## What you have to do
Please set down exactly the lines of the listing below from the line containing "A2P near target" through the line containing "## Mutant 9: R8Y+Y16F+A81V+E84K", both lines included, leaving out all other lines.

---------- Source information

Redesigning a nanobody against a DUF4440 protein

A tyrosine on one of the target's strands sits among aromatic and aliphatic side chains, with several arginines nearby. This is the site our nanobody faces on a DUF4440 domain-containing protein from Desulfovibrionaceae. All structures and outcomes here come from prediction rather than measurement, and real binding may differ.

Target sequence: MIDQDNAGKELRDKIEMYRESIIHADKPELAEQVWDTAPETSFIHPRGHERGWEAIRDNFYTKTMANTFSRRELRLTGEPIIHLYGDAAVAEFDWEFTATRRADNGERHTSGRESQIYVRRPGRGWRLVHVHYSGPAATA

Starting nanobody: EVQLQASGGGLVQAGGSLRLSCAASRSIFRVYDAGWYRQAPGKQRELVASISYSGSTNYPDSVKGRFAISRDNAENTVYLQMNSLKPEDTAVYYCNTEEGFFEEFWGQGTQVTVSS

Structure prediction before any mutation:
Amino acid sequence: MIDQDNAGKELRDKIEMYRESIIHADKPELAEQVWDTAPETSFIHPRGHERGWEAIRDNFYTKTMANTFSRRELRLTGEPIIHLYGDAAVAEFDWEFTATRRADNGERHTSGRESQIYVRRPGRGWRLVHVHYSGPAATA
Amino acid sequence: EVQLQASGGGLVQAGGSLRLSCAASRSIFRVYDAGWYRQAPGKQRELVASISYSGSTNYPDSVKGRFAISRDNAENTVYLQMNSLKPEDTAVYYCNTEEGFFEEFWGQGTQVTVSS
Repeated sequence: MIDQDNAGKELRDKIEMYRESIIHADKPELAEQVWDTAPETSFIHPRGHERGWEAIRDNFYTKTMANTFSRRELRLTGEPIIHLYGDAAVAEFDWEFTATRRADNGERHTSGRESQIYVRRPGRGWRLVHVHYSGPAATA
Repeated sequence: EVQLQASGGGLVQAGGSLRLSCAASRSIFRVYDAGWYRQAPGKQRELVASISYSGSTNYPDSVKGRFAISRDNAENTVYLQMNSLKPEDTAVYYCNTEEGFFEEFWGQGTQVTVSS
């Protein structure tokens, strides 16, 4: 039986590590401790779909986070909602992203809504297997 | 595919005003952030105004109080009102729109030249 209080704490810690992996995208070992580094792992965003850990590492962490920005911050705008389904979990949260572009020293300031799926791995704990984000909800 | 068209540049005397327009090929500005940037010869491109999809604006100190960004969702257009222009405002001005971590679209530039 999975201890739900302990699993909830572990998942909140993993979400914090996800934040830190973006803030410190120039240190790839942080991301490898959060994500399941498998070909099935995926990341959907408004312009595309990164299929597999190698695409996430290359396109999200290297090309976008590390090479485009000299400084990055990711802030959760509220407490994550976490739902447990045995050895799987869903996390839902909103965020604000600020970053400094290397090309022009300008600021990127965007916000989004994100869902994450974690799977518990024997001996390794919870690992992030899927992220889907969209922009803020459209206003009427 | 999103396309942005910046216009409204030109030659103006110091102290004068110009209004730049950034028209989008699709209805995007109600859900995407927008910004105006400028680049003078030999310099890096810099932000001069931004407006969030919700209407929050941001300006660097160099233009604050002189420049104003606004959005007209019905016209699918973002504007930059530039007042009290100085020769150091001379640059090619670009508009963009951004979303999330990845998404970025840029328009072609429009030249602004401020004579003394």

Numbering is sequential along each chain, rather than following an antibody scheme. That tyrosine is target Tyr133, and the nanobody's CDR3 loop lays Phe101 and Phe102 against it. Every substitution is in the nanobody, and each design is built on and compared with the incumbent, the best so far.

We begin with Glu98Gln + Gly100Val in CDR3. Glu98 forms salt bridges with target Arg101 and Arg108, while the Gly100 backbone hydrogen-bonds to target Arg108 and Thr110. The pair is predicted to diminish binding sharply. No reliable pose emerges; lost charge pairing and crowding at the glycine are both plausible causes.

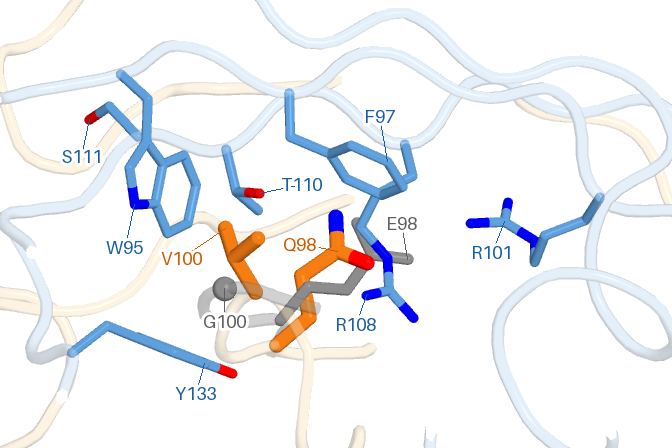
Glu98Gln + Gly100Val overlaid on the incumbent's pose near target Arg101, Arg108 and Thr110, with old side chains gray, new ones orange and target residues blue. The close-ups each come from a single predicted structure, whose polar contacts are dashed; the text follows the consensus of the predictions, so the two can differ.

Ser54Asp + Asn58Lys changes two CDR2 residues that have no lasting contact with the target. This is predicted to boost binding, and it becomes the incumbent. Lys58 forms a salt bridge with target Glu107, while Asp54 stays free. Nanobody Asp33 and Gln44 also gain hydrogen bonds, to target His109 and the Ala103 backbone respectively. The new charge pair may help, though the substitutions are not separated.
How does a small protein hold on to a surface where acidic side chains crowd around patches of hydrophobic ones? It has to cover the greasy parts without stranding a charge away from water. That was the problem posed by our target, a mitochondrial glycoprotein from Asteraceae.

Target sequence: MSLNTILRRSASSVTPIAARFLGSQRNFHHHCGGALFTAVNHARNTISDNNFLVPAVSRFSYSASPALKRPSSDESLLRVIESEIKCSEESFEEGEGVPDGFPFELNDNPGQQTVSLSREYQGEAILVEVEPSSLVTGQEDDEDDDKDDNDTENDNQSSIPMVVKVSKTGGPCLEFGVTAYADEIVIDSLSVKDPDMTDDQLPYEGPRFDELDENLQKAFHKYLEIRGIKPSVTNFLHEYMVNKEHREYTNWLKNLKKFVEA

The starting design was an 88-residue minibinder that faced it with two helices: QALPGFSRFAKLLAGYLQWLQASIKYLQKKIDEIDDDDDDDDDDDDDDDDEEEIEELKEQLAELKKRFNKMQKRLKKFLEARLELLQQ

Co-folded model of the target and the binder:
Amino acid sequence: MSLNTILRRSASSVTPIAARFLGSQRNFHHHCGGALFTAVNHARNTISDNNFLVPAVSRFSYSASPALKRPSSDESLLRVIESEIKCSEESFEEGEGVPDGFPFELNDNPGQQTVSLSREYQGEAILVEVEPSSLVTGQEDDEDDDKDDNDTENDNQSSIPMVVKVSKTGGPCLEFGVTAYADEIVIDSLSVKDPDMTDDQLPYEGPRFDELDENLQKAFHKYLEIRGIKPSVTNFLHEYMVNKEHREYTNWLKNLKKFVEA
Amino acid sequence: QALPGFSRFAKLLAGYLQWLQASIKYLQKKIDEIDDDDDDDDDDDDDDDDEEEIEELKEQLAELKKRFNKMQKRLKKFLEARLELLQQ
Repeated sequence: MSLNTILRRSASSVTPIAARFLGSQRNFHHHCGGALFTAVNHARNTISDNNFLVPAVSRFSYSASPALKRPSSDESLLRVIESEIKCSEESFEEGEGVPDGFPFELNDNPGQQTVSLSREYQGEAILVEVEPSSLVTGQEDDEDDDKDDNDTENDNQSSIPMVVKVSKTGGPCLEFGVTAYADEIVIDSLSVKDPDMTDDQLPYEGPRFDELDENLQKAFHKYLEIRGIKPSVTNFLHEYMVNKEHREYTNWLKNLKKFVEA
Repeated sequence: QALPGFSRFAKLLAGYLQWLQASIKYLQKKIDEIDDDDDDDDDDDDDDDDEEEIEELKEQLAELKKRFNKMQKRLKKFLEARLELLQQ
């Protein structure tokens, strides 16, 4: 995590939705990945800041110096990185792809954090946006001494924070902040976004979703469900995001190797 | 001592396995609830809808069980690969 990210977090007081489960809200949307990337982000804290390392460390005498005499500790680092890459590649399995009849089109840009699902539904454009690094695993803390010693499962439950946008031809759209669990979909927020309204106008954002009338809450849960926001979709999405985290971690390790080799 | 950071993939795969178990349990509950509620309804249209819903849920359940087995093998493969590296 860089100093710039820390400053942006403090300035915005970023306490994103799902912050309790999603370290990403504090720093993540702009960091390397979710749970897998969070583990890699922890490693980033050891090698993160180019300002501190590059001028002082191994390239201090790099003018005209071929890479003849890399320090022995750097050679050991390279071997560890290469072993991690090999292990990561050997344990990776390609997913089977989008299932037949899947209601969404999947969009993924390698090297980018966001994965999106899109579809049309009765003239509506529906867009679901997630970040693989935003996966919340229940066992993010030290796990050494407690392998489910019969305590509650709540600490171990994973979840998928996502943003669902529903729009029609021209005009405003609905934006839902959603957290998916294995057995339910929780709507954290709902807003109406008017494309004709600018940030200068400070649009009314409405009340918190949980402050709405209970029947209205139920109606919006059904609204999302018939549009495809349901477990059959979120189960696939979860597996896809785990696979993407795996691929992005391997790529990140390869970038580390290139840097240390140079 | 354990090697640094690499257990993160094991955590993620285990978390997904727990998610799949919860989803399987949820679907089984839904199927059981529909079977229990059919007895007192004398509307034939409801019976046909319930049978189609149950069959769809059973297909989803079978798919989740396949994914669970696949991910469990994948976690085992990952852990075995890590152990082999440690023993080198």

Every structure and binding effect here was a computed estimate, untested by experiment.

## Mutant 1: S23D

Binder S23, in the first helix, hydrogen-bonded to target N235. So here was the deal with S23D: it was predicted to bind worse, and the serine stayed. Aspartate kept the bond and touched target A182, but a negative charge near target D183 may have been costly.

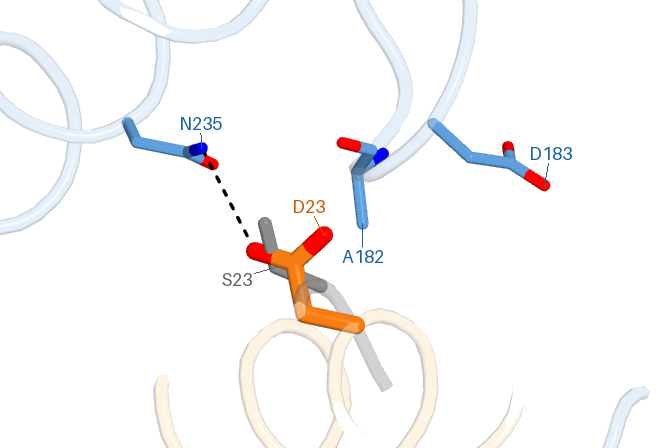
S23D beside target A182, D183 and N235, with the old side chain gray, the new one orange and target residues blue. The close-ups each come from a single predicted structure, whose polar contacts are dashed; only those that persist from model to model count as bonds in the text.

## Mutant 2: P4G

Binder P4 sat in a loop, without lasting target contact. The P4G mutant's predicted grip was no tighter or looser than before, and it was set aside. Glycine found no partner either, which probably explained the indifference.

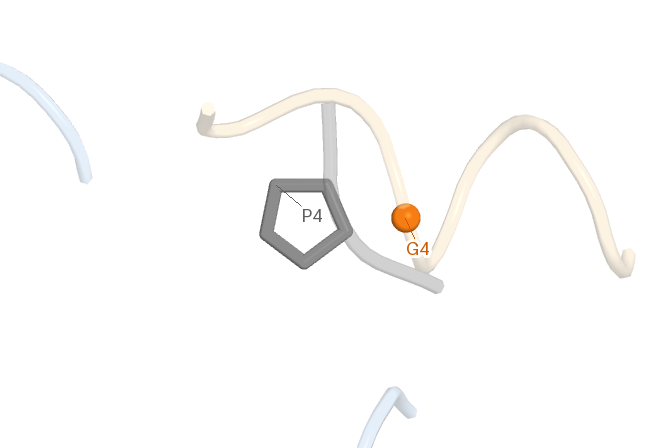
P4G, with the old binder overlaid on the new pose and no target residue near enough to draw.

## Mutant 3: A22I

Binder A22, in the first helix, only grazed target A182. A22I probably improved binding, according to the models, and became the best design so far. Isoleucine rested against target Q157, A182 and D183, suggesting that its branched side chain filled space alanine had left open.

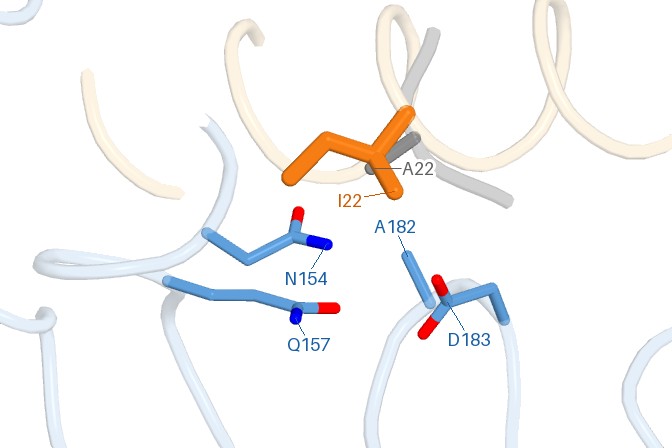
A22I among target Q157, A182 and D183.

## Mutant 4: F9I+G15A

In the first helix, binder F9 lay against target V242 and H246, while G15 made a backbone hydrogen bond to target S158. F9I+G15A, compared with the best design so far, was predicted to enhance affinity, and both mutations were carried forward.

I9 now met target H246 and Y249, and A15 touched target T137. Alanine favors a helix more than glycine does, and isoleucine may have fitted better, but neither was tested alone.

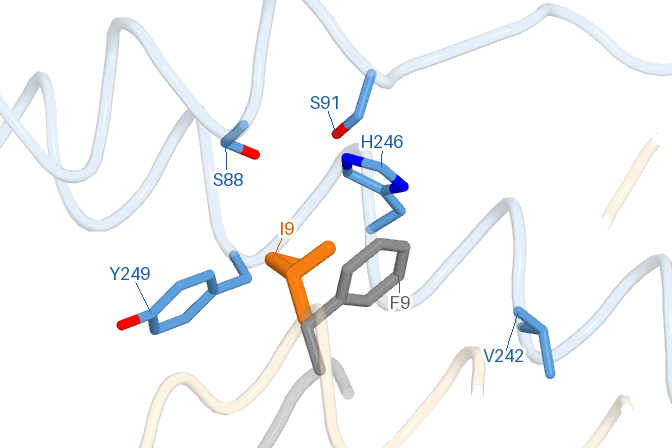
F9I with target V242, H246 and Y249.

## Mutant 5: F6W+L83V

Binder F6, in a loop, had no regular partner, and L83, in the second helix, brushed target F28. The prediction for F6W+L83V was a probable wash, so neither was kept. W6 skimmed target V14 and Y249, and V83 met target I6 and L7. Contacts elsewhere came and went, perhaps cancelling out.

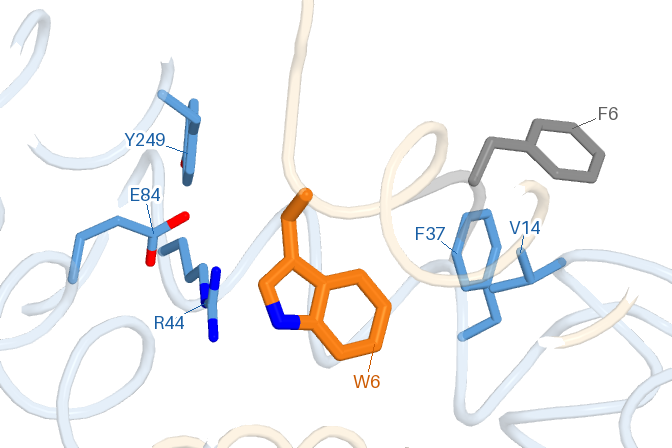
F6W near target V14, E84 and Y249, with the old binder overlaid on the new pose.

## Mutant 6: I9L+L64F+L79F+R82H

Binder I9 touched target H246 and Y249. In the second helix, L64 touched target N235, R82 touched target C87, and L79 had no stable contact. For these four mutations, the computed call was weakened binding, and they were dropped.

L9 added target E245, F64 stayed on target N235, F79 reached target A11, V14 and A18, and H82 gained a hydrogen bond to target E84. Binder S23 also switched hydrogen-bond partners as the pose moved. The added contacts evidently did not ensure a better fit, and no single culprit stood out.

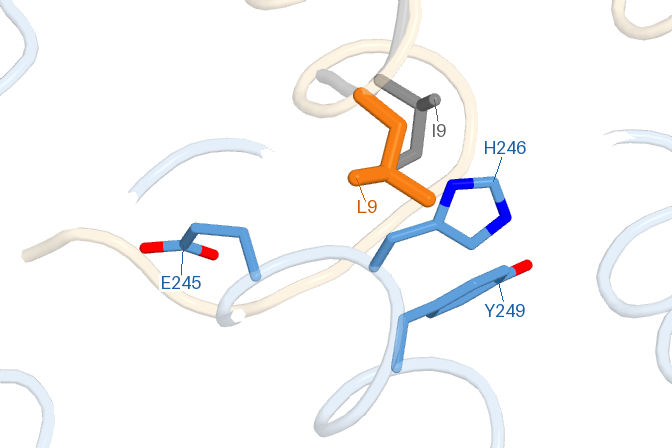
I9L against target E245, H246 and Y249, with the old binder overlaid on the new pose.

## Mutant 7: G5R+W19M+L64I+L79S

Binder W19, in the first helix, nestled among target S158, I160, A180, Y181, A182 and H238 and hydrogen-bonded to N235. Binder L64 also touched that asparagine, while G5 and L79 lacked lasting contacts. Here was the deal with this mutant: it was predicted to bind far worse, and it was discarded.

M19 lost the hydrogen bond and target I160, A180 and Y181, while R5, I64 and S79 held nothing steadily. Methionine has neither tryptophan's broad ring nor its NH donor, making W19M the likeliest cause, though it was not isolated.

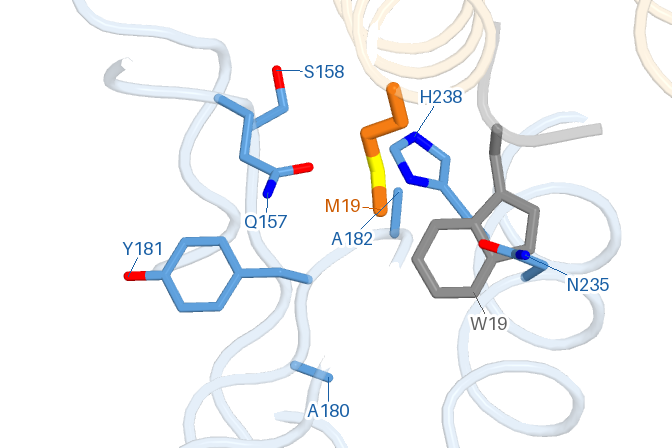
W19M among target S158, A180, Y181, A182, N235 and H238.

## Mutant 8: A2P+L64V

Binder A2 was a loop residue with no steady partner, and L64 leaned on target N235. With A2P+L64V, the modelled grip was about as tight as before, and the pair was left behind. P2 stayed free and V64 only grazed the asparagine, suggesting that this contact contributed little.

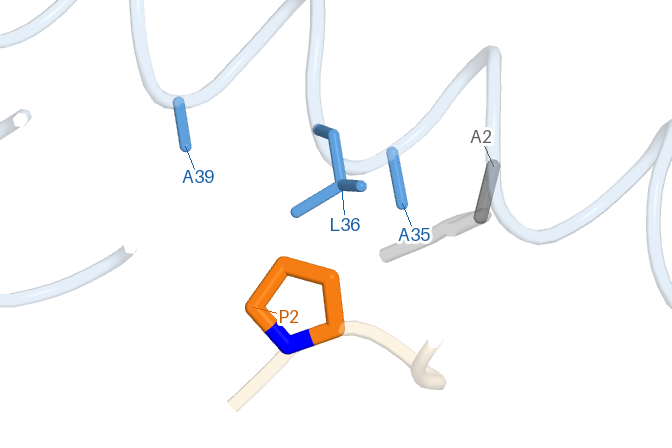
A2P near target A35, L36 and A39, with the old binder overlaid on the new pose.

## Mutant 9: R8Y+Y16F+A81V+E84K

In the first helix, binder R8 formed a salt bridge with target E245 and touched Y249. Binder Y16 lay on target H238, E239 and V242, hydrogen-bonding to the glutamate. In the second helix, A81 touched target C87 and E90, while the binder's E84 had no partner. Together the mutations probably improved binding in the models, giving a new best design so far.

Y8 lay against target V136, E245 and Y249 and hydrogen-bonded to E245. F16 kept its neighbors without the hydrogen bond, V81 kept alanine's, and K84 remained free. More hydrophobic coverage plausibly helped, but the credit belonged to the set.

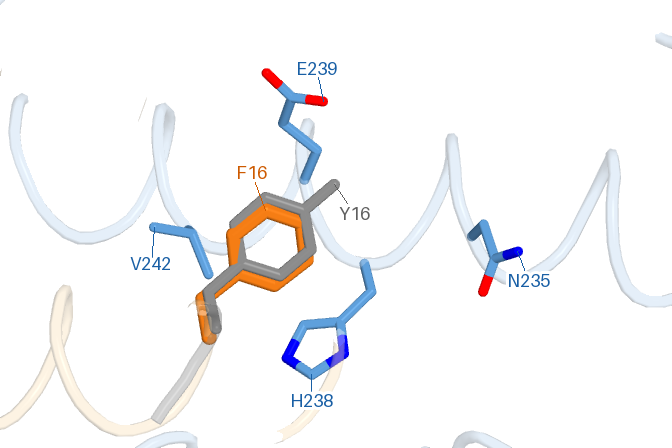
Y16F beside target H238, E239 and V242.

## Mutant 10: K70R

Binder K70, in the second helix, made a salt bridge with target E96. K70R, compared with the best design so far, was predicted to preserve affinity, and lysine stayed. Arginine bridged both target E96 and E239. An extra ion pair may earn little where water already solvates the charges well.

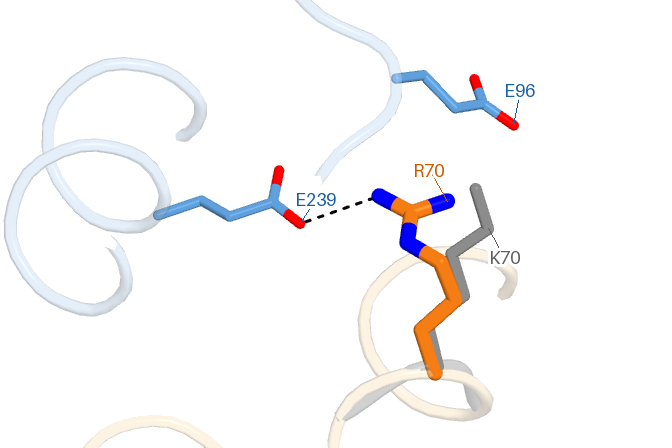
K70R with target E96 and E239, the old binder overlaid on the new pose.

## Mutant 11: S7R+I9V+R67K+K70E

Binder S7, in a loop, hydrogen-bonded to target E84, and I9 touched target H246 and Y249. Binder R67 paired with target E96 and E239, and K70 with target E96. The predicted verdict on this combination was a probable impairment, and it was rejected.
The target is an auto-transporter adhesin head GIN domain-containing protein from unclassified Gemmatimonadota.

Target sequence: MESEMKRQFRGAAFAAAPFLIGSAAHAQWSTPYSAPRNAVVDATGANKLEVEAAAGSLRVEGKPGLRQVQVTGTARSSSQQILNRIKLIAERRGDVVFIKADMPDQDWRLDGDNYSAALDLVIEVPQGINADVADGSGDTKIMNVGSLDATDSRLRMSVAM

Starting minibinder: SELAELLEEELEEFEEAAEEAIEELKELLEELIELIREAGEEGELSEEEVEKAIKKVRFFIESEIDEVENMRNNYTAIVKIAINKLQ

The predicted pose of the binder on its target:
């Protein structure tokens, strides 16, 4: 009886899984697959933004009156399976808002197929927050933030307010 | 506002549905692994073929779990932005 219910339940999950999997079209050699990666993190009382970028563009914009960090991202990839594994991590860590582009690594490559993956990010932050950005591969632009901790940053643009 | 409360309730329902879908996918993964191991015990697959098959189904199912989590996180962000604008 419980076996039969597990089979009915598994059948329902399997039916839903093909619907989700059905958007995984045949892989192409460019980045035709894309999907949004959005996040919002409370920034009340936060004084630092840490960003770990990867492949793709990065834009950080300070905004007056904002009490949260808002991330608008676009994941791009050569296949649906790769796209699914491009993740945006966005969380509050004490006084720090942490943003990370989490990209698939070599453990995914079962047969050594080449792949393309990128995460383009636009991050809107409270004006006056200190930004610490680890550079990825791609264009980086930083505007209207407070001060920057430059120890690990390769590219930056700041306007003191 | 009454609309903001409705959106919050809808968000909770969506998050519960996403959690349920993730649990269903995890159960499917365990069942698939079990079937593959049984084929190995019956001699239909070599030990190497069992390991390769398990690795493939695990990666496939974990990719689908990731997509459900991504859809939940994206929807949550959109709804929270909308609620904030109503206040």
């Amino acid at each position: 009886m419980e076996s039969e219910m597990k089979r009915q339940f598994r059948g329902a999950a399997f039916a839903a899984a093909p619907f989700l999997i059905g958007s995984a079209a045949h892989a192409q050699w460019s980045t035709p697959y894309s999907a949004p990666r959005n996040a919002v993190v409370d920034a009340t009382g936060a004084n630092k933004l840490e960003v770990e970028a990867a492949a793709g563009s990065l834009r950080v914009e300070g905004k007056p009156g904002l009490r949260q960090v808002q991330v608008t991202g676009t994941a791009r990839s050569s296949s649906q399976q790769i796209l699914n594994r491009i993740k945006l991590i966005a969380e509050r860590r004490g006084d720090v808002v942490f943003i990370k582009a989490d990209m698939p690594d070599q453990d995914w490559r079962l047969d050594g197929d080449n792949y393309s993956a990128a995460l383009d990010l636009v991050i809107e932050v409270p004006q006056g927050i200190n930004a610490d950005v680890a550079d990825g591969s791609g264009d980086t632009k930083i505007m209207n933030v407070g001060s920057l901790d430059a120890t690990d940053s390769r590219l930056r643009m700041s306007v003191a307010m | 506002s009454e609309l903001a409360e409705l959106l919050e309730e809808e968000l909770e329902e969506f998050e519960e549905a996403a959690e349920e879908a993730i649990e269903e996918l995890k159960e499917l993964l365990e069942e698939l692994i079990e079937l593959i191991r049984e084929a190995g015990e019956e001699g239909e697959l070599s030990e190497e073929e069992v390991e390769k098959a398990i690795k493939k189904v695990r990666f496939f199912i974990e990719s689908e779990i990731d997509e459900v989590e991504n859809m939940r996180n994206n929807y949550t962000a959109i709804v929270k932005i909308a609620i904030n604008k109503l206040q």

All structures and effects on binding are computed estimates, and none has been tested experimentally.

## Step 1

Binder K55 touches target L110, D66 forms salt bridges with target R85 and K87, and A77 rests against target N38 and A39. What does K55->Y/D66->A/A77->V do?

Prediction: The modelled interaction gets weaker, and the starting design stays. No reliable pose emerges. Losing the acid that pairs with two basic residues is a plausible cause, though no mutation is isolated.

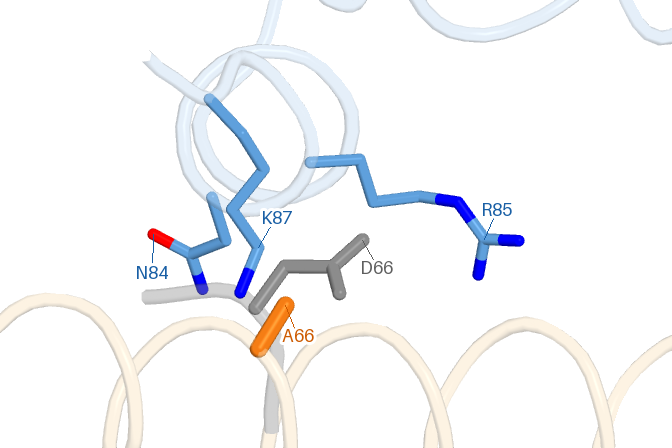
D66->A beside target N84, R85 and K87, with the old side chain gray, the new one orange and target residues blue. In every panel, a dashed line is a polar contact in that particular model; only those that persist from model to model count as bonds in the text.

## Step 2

--------------------

## Answer section
A2P near target A35, L36 and A39, with the old binder overlaid on the new pose.

## Mutant 9: R8Y+Y16F+A81V+E84K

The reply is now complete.